If Your Equity has Declined
Many areas of the country can be designated risky markets using zip codes to outline declining home values. If your home equity HELO was based on a home whose value is no longer what it was, you may find yourself reading a letter that goes something like this.....
Because of declining home values in your area we no longer can provide any money based on home equity from this date forward. The lenders are using automated (computer driven) models to determine the new vcalue of your home and are declining to continue your revolving credit line with the home as collateral.
How it Works
When the value of a home is reduced, the amount of money you have as mortgage or HELO debt as a percentage of the value of a home rises. This is the loan to value ratio and the industry standard for a loan is a LTV of around 80%. That is 20% of the home is debt and the rest is yours. If your home value has declined your debt as a percentage of value has increased.

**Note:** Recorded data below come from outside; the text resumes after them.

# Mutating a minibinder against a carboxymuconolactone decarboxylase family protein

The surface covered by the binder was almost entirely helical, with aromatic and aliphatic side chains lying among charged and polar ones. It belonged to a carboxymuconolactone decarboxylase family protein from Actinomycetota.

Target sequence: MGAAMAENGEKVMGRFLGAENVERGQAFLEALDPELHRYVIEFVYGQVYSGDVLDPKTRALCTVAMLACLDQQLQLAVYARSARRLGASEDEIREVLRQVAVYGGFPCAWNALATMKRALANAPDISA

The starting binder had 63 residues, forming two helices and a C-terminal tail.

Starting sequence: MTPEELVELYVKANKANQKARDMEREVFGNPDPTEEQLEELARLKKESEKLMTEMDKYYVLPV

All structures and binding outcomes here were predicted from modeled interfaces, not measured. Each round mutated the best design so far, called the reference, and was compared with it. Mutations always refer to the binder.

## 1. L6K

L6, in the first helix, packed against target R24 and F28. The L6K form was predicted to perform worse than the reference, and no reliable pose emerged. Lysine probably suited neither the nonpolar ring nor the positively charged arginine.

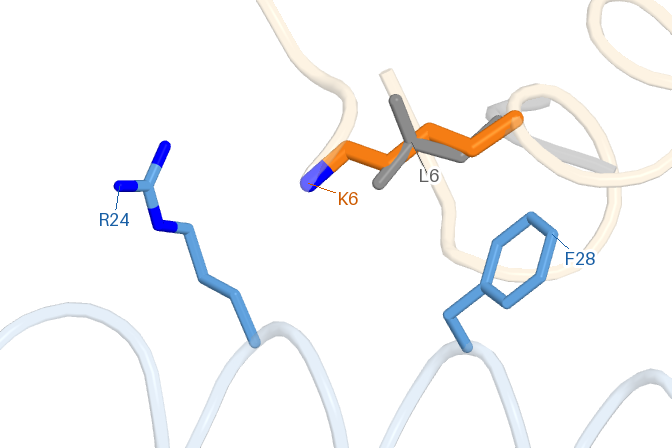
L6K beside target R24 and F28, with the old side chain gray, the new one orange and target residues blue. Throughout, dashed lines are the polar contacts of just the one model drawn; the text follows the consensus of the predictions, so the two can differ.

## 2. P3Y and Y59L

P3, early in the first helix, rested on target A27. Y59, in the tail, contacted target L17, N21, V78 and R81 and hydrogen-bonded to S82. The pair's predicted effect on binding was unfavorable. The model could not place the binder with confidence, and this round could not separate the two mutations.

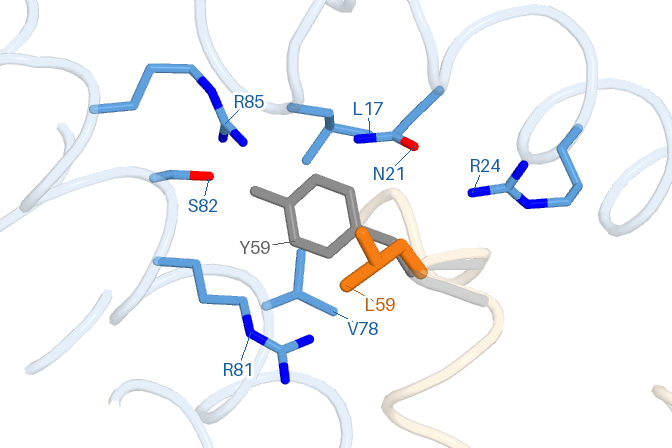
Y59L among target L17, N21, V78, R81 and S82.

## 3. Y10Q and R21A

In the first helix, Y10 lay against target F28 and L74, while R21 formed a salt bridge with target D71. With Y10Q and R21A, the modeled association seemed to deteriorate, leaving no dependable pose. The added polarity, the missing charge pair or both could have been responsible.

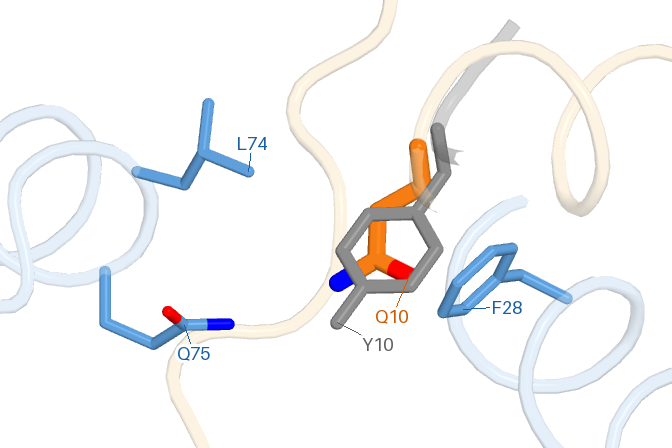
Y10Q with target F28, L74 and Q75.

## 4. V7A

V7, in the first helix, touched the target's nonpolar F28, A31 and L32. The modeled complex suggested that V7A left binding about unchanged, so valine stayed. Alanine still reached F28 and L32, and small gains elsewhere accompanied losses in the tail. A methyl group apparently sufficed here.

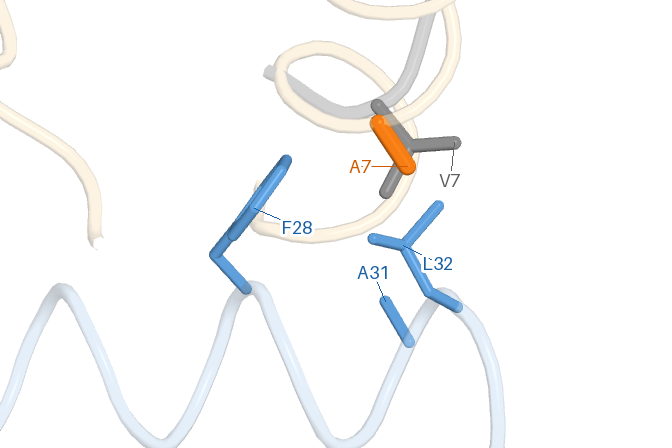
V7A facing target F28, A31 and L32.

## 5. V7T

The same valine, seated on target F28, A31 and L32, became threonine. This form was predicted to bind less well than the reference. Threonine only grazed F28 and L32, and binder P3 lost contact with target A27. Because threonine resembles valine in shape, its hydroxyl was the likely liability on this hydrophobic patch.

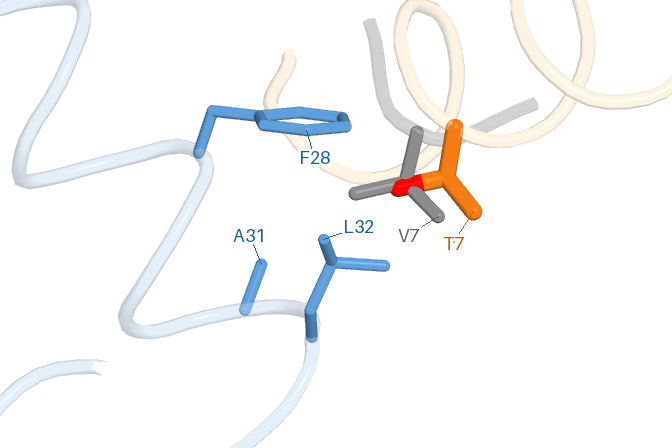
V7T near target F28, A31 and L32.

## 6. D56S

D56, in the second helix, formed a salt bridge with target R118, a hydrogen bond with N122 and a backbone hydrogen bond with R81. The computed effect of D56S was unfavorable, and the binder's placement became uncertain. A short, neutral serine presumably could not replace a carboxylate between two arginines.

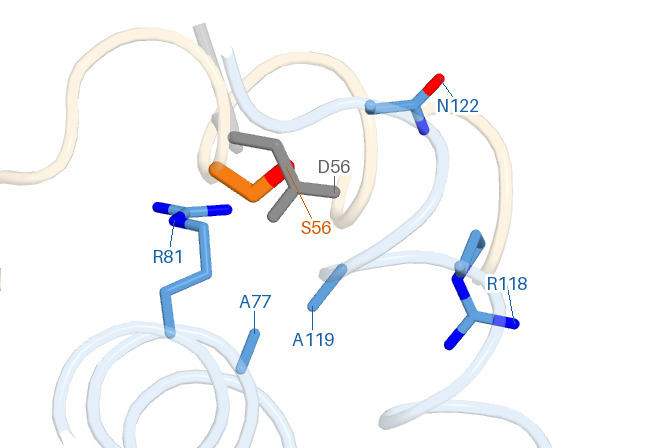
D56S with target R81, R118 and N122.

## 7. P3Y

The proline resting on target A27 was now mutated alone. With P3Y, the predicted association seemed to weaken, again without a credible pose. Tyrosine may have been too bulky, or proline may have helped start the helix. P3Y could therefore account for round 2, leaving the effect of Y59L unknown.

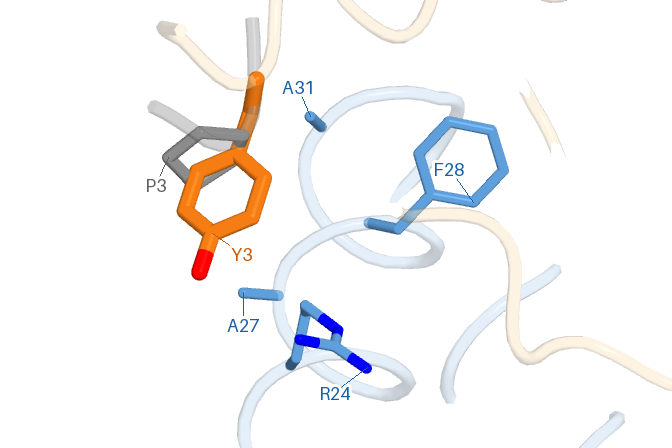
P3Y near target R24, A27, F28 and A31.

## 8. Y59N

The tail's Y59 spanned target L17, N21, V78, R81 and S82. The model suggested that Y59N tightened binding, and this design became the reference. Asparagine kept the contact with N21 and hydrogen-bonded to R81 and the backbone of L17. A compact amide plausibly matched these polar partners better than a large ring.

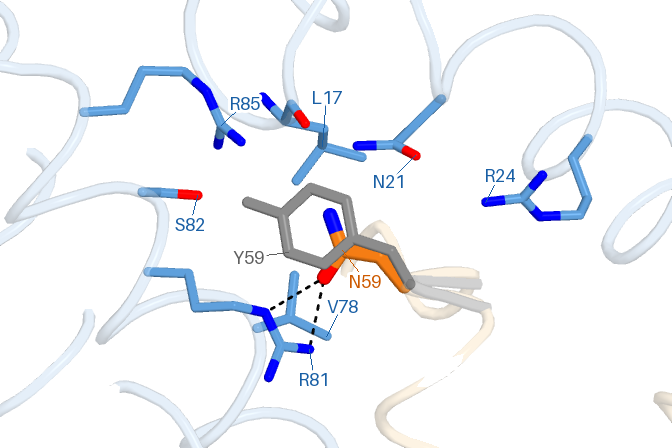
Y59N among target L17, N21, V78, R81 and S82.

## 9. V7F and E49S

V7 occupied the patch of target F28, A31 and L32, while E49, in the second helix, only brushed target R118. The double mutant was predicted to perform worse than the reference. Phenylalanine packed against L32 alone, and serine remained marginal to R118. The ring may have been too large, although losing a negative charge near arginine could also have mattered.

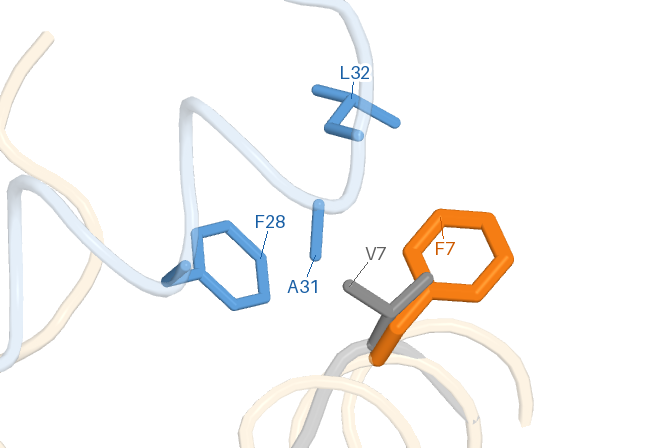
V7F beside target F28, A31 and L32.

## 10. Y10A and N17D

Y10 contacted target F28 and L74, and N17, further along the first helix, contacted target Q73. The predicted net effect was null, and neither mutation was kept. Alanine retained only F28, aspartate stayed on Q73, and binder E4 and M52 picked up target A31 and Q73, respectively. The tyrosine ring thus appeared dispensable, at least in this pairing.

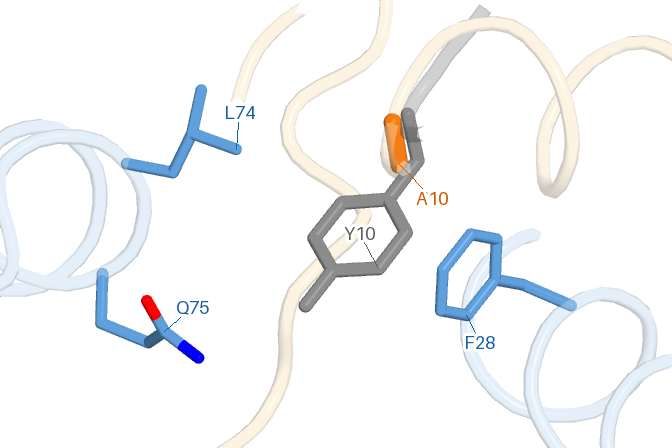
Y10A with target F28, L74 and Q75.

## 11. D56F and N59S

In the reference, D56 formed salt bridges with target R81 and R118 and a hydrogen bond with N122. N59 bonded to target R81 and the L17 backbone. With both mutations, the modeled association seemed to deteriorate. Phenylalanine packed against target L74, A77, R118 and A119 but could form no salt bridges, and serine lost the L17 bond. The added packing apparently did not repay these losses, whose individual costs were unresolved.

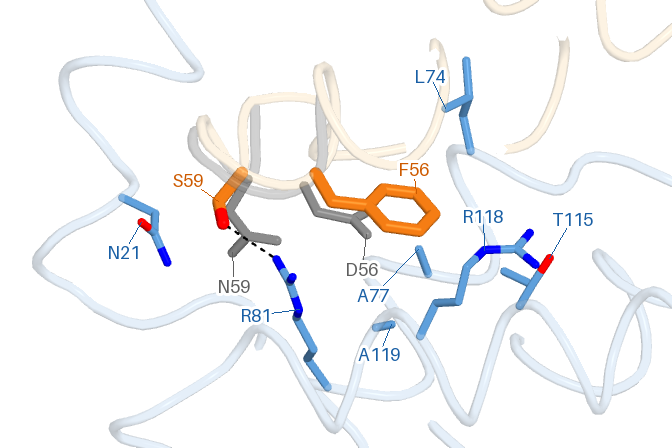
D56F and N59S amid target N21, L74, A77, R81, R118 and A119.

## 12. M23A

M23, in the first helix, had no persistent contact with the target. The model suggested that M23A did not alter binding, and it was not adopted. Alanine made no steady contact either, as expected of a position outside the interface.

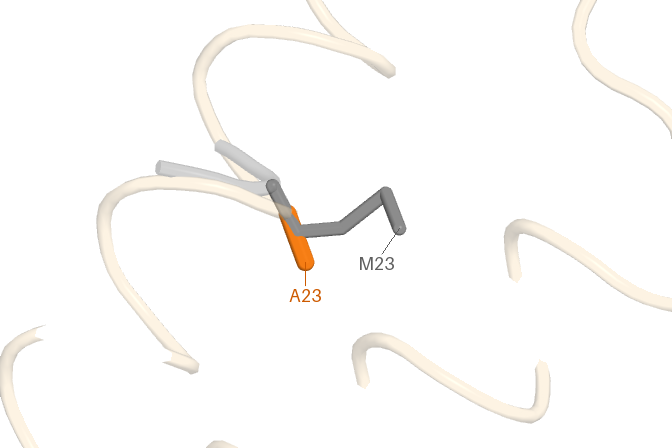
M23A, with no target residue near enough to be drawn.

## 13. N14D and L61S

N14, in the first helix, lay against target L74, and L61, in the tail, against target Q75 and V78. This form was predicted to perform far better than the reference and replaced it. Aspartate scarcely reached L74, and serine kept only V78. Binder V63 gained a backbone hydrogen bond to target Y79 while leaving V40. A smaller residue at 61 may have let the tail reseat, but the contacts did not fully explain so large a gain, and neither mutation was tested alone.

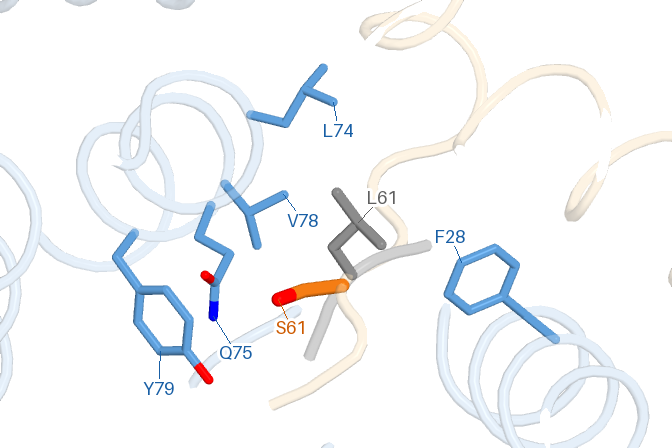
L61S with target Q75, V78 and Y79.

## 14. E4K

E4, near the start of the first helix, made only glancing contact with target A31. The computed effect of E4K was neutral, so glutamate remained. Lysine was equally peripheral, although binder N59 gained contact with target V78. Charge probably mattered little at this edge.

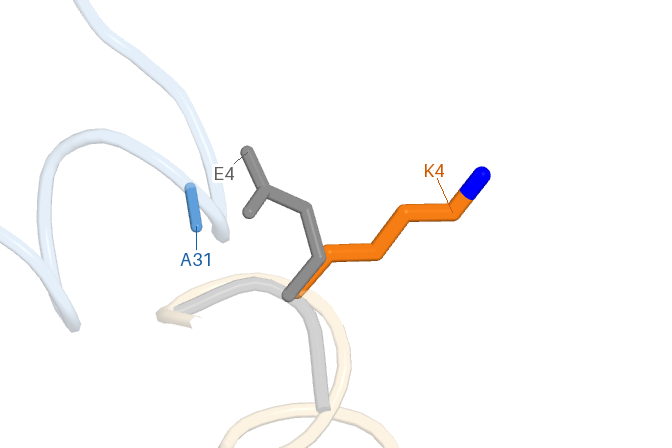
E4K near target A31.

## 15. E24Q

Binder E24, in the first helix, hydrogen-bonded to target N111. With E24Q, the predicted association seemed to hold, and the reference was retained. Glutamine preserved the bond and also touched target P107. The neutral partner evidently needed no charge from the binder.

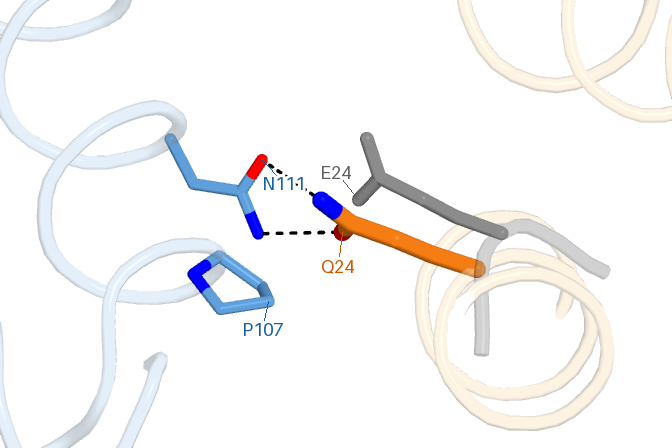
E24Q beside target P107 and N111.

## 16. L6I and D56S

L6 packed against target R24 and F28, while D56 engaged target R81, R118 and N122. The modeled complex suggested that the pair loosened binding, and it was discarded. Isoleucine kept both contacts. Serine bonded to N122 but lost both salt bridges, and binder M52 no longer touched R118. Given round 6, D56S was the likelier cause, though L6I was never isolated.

Reverse Mortgages: What is it
In a conventional mortgage, you make monthly payments to the lender. But in a “reverse” mortgage, you receive money from the lender and generally don’t have to pay it back for as long as you live in your home. Instead, the loan must be repaid when you die, sell your home, or no longer live there as your principal residence. Reverse mortgages can help homeowners who are house-rich but cash-poor stay in their homes and still meet their financial obligations.
To qualify for most reverse mortgages, you must be at least 62 and live in your home. The proceeds of a reverse mortgage (without other features, like an annuity) are generally tax-free, and many reverse mortgages have no income restrictions.
Reverse mortgage loan advances are not taxable, and generally do not affect Social Security or Medicare benefits. You retain the title to your home and do not have to make monthly repayments. The loan must be repaid when the last surviving borrower dies, sells the home, or no longer lives in the home as a principal residence.
What You Should Know
Reverse mortgages can use up all or some of the equity in your home, leaving fewer assets for you and your heirs. A “nonrecourse” clause, found in most reverse mortgages, prevents either you or your estate from owing more than the value of your home when the loan is repaid.
Because you retain title to your home, you remain responsible for property taxes, insurance, utilities, fuel, maintenance, and other expenses. So, for example, if you don’t pay property taxes or maintain home owner’s insurance, you risk the loan becoming due and payable.